Menurut Descartes dalam bukunya berjudul Discourse on Method and Meditations on First Philosophy, bahwasanya manusia memiliki keterbatasan (finite) sehingga pemahaman manusia tidak dapat dipastikan benar. Akan tetapi, dengan dapat memahami sesuatu kebenaran dengan jernih dan tanpa bias lewat meditasi, ini membenarkan bahwa benih ketidakterbatasan (infinite) yang bersifat abstrak, hidup di akal manusia sebagai bentuk yang paling adil dimiliki oleh setiap manusia dengan merata.

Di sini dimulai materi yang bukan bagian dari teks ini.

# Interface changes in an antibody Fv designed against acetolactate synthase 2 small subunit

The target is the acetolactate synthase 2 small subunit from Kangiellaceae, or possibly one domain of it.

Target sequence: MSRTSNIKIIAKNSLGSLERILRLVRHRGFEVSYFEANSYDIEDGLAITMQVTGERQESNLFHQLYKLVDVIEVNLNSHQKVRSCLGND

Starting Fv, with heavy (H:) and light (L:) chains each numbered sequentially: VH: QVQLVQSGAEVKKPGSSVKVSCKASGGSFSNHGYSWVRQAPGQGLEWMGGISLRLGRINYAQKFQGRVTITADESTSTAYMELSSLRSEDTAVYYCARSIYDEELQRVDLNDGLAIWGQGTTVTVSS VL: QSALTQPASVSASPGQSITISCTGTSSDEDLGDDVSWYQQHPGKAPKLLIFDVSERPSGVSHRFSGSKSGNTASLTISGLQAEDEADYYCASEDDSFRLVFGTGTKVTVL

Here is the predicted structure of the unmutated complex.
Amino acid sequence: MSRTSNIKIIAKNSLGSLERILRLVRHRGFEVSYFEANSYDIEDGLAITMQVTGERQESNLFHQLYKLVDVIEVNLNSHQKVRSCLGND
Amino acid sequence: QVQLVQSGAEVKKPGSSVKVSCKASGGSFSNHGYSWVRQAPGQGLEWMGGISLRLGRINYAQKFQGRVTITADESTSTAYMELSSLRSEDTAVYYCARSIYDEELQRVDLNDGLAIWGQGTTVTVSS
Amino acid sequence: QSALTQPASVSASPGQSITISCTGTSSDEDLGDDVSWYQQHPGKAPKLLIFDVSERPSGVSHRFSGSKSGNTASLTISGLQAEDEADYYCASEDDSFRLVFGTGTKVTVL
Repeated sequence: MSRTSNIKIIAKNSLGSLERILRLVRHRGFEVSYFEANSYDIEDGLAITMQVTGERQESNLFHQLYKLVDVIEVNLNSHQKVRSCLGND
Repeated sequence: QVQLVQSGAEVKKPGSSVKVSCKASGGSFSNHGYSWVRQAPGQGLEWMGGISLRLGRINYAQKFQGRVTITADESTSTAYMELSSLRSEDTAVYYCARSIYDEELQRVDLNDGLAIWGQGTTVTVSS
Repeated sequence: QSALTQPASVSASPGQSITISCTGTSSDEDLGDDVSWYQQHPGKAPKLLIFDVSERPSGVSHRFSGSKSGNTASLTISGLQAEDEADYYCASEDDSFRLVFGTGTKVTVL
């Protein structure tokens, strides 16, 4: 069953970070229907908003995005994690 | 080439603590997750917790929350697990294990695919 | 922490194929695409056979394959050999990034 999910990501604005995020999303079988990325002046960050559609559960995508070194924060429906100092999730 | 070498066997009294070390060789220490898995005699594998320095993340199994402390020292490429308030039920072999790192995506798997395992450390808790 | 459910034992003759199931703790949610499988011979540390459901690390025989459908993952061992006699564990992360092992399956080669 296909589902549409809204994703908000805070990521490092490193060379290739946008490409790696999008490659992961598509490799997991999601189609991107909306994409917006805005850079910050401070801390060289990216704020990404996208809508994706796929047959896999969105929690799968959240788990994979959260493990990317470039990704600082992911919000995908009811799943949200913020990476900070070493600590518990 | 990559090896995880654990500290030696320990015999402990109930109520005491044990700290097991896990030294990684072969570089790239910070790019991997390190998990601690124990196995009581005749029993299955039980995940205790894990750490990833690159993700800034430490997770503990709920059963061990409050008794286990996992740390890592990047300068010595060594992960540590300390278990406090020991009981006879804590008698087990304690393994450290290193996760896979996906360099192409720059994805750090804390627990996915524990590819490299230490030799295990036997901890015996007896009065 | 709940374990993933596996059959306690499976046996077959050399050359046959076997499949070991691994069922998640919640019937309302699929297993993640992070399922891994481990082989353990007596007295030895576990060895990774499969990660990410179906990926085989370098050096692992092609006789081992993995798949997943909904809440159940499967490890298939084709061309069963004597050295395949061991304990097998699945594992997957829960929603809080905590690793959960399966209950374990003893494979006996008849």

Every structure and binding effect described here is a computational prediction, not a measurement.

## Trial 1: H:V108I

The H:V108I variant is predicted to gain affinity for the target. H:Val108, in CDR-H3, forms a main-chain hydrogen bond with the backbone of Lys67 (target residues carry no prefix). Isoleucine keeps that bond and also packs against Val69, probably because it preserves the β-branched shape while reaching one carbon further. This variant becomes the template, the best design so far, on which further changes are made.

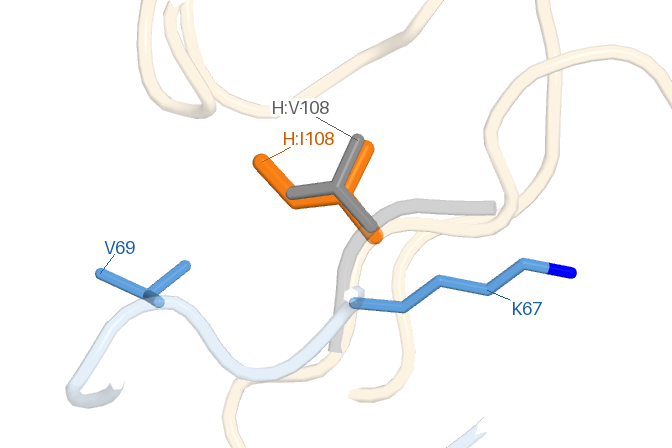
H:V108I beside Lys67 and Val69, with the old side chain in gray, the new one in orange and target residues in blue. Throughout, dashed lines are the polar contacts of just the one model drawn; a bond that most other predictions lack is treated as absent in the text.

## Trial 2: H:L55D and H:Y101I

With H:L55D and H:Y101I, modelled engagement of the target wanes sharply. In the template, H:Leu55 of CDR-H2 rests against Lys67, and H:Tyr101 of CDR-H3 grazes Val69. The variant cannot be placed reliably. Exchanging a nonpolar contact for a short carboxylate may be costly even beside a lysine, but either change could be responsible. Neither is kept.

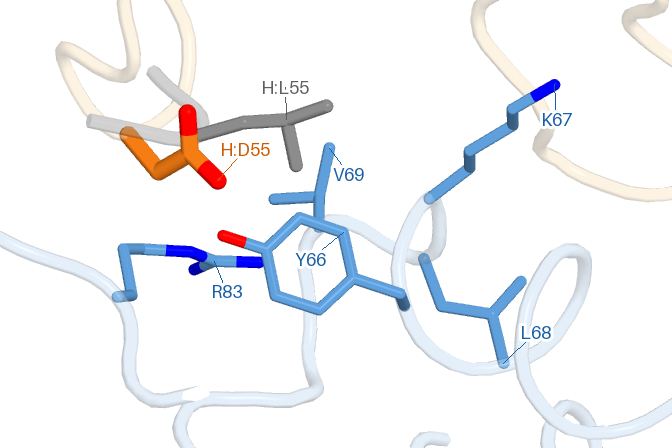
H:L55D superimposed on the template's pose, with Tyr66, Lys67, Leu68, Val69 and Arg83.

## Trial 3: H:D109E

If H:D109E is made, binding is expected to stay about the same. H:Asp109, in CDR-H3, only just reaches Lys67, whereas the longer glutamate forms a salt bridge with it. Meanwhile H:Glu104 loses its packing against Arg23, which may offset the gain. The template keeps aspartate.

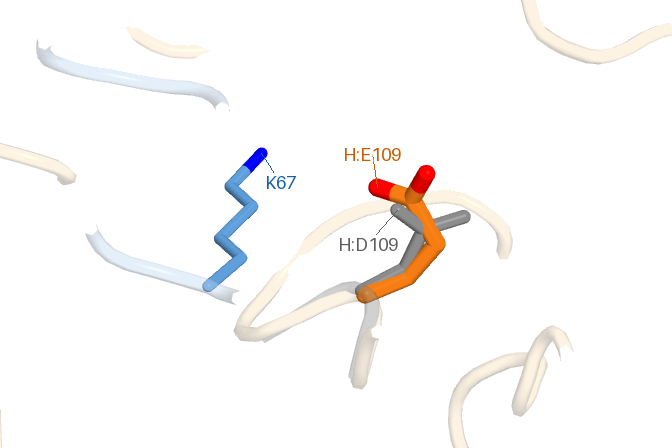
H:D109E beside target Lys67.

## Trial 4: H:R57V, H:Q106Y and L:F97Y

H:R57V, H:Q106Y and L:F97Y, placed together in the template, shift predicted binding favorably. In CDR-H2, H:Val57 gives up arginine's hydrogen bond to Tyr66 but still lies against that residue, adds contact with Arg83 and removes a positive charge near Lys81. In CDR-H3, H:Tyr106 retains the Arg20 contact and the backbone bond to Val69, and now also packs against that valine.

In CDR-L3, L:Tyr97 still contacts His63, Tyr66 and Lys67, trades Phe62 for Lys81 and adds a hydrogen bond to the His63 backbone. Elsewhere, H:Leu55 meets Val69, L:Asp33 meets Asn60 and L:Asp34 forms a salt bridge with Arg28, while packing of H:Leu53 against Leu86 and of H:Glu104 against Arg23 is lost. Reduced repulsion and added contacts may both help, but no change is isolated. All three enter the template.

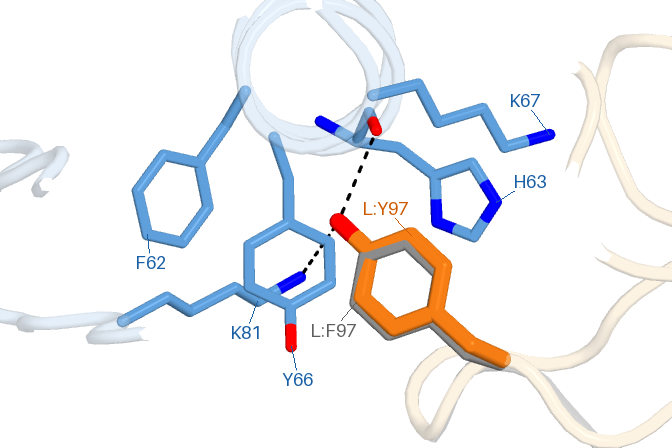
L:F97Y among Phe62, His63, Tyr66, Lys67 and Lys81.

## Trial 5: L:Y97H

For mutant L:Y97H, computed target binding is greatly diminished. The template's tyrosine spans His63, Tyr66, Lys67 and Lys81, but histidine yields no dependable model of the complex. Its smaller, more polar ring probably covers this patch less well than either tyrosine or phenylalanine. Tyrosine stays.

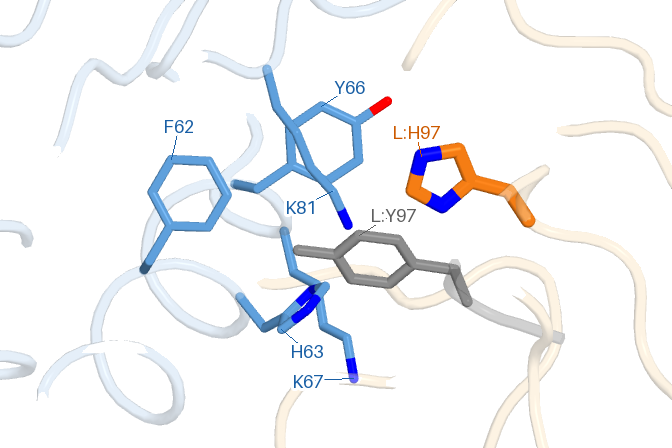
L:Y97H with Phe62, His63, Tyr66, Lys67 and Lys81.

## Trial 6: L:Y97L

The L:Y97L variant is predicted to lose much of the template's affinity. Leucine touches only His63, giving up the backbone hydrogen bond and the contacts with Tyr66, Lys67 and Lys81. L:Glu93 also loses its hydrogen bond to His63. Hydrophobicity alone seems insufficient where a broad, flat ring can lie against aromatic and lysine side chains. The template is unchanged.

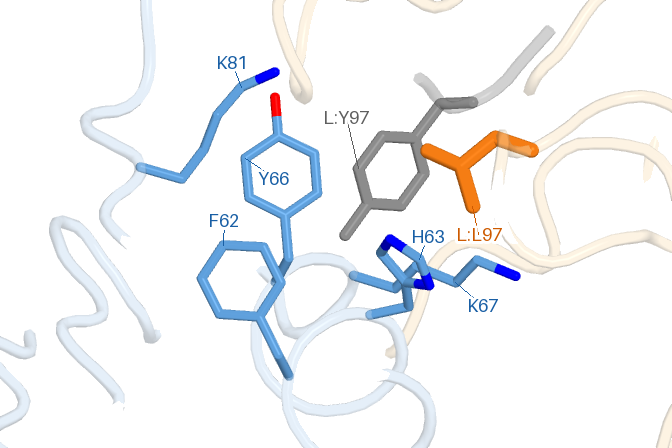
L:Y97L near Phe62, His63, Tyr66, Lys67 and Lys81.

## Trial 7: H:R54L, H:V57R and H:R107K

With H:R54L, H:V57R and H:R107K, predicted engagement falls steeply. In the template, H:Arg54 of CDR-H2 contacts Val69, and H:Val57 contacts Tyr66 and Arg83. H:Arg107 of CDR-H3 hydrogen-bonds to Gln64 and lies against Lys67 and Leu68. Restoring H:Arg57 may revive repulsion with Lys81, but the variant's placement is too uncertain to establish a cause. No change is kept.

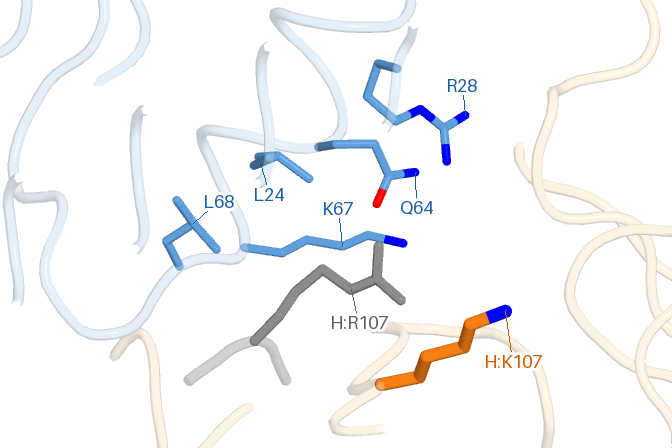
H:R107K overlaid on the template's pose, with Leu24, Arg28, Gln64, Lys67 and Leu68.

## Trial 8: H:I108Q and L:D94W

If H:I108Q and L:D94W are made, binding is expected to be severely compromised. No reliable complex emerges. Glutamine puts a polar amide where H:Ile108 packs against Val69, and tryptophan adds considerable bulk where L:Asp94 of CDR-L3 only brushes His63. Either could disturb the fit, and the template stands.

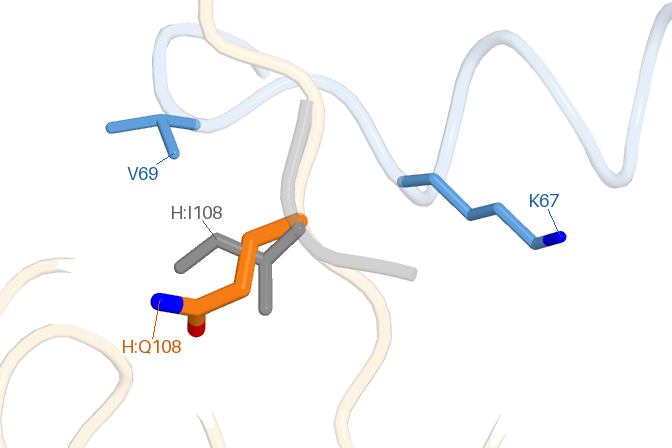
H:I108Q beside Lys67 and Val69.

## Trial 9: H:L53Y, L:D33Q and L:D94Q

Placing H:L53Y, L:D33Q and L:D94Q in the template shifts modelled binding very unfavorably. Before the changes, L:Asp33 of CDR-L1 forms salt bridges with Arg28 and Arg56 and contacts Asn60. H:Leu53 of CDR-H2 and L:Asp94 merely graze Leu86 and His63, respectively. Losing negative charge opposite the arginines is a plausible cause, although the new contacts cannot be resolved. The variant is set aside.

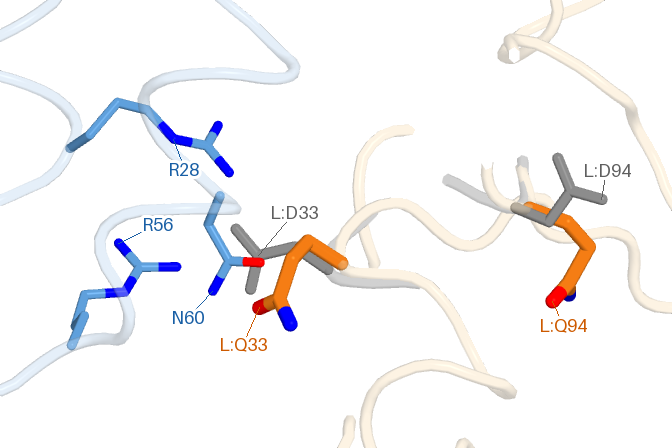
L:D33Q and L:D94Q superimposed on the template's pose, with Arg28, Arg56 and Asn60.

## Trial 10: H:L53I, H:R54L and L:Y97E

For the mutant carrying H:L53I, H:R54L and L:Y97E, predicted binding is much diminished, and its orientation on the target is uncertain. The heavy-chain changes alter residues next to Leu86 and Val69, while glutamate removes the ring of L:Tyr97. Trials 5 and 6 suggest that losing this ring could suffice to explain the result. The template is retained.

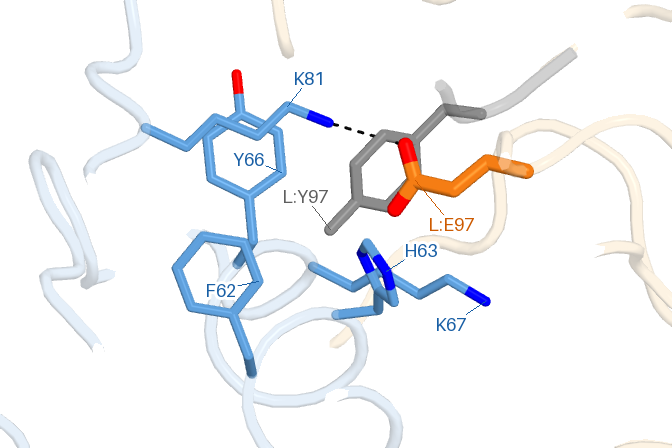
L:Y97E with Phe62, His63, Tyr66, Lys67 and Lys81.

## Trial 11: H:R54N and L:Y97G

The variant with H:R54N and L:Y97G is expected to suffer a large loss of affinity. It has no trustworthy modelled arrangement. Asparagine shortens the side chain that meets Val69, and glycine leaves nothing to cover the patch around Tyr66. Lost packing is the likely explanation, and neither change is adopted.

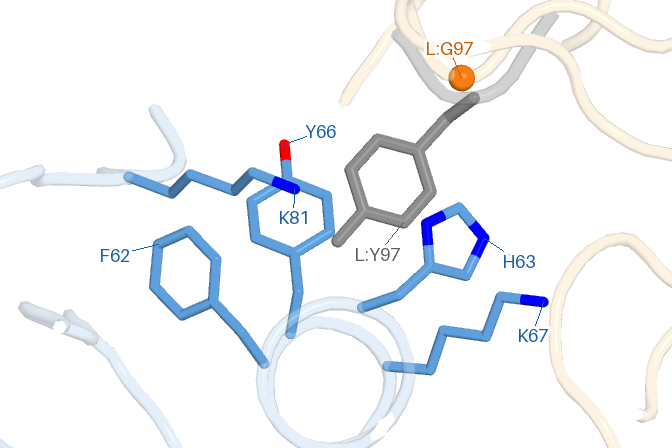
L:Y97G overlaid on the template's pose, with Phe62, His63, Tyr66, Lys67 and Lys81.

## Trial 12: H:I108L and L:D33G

Ini bisa dibuktikan dari melihat bagaimana semua orang berpikir dirinya dikarunai dengan akal yang berlimpah, dan ini juga berlaku untuk seseorang yang merasa cukup, karena kecukupan ini akan menjadi bukti sebagai pendukung untuk membentuk penilaian yang baik, memisahkan yang benar dan salah, dan sebagai pembenaran bahwa akal di distribusi merata untuk setiap manusia.
Dengan mengamati diri sendiri (self) sebagai objek sekaligus sebagai bentuk refleksi diri, kita akan memahami bahwa sebagai makhluk yang terbatas, maka manusia memiliki sifat ketergantungan yang membenarkan bahwa manusia adalah bagian dari alam itu sendiri, dimana prinsip beketergantungan dan menjaga itu melekat dalam diri manusia.
Seharusnya dalam isu pemanfaatan ganja, hal yang perlu diberi perhatian bukanlah memisahkan penggunaan rekreasional dan medis atau menentukan penggunaan yang benar dan salah. Melainkan bagaimana memanfaatkan ganja sebagai alat untuk mendorong kesejahteraan hidup manusia, karena dalam tumbuhan ganja terdapat spirit of master plant yang membawa pengetahuan (wisdom) untuk manusia.